Eurotra was a machine translation project established and funded by the European Commission from 1978 until 1992.

==History==
In 1976, the European Commission started using the commercially developed machine translation system SYSTRAN with a plan to make it work for further languages than originally developed for (Russian-English and English-French), which however turned out to be difficult. This and the potential in existing systems within European research center, led to the decision in 1978 to start the project Eurotra, first through a preparatory Eurotra Coordination Group. Four years later, the European Commission and coordination group gained the approval of the European Parliament.

The goal of the project as to create machine translation system for the official languages of the European Community, which at the time were Danish, Dutch, German, English, French, Italian, later including Greek, Spanish and Portuguese.

However, as time passed, expectations became tempered; "Fully Automatic High Quality Translation" was not a reasonably attainable goal. The true character of Eurotra was eventually acknowledged to be in fact pre-competitive research rather than prototype development.

The project was motivated by one of the founding principles of the EU: that all citizens had the right to read any and all proceedings of the Commission in their own language. As more countries joined, this produced a combinatorial explosion in the number of language pairs involved, and the need to translate every paper, speech and even set of meeting minutes produced by the EU into the other eight languages meant that translation rapidly became the overwhelming component in the administrative budget. To solve this problem Eurotra was devised.

The project was unusual in that rather than consisting of a single research team, it had member groups distributed around the member countries, organised along language rather than national lines (for example, groups in Leuven and Utrecht worked closely together), and the secretariat was based at the European Commission in Luxembourg.

The actual design of the project was unusual as MT projects go. Older systems, such as SYSTRAN, were heavily dictionary-based, with minor support for rearranging word order. More recent systems have often worked on a probabilistic approach, based on parallel corpora. Eurotra addressed the constituent structure of the text to be translated, going through first a syntactic parse followed by a second parse to produce a dependency structure followed by a final parse with a third grammar to produce what was referred to internally as Intermediate Representation (IR). Since all three modules were implemented as Prolog programs, it would then in principle be possible to put this structure backwards through the corresponding modules for another language to produce a translated text in any of the other languages. However, in practice this was not in fact how language pairs were implemented.

The first "live" translation occupied a 4Mb Microvax running Ultrix and C-Prolog for a complete weekend some time in early 1987. The sentence, translated from English into Danish, was "Japan makes computers". The main problem faced by the system was the generation of so-called "Parse Forests" - often a large number of different grammar rules could be applied to any particular phrase, producing hundreds, even thousands of (often identical) parse trees.

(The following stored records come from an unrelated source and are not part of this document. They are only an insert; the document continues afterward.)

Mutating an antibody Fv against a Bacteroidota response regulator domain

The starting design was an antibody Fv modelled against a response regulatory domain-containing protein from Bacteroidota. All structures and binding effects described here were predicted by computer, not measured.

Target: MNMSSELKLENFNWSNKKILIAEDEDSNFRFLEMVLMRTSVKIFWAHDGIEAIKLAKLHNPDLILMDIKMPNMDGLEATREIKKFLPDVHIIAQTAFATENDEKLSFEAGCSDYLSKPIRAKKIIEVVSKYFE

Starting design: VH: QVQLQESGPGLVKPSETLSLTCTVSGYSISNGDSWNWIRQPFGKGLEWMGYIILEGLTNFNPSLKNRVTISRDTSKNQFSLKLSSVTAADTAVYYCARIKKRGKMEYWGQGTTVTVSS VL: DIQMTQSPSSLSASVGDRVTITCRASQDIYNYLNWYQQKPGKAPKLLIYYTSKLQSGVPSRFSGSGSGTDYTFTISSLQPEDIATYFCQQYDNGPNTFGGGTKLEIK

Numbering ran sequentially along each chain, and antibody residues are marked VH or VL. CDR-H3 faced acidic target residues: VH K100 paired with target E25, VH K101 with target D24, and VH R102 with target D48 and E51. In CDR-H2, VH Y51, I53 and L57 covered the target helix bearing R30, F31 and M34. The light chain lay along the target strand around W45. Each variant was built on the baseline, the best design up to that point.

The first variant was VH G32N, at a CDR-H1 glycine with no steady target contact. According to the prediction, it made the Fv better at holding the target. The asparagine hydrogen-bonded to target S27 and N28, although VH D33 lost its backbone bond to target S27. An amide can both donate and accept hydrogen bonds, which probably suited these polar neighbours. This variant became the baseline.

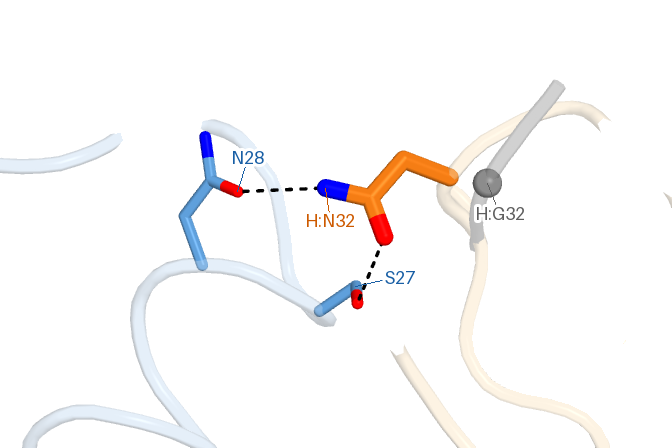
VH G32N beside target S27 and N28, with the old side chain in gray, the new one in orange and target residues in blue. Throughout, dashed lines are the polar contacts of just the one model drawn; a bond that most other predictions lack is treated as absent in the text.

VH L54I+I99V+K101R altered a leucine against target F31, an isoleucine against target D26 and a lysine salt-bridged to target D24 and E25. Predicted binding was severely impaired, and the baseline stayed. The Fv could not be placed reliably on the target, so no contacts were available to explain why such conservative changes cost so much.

This used up huge quantities of computer store, slowing the whole process down unnecessarily.

While Eurotra never delivered a "working" MT system, the project made a far-reaching long-term impact on the nascent language industries in European member states, in particular among the southern countries of Greece, Italy, Spain, and Portugal. There is at least one commercial MT system (developed by an academic/commercial consortium in Denmark) derived from Eurotra technology.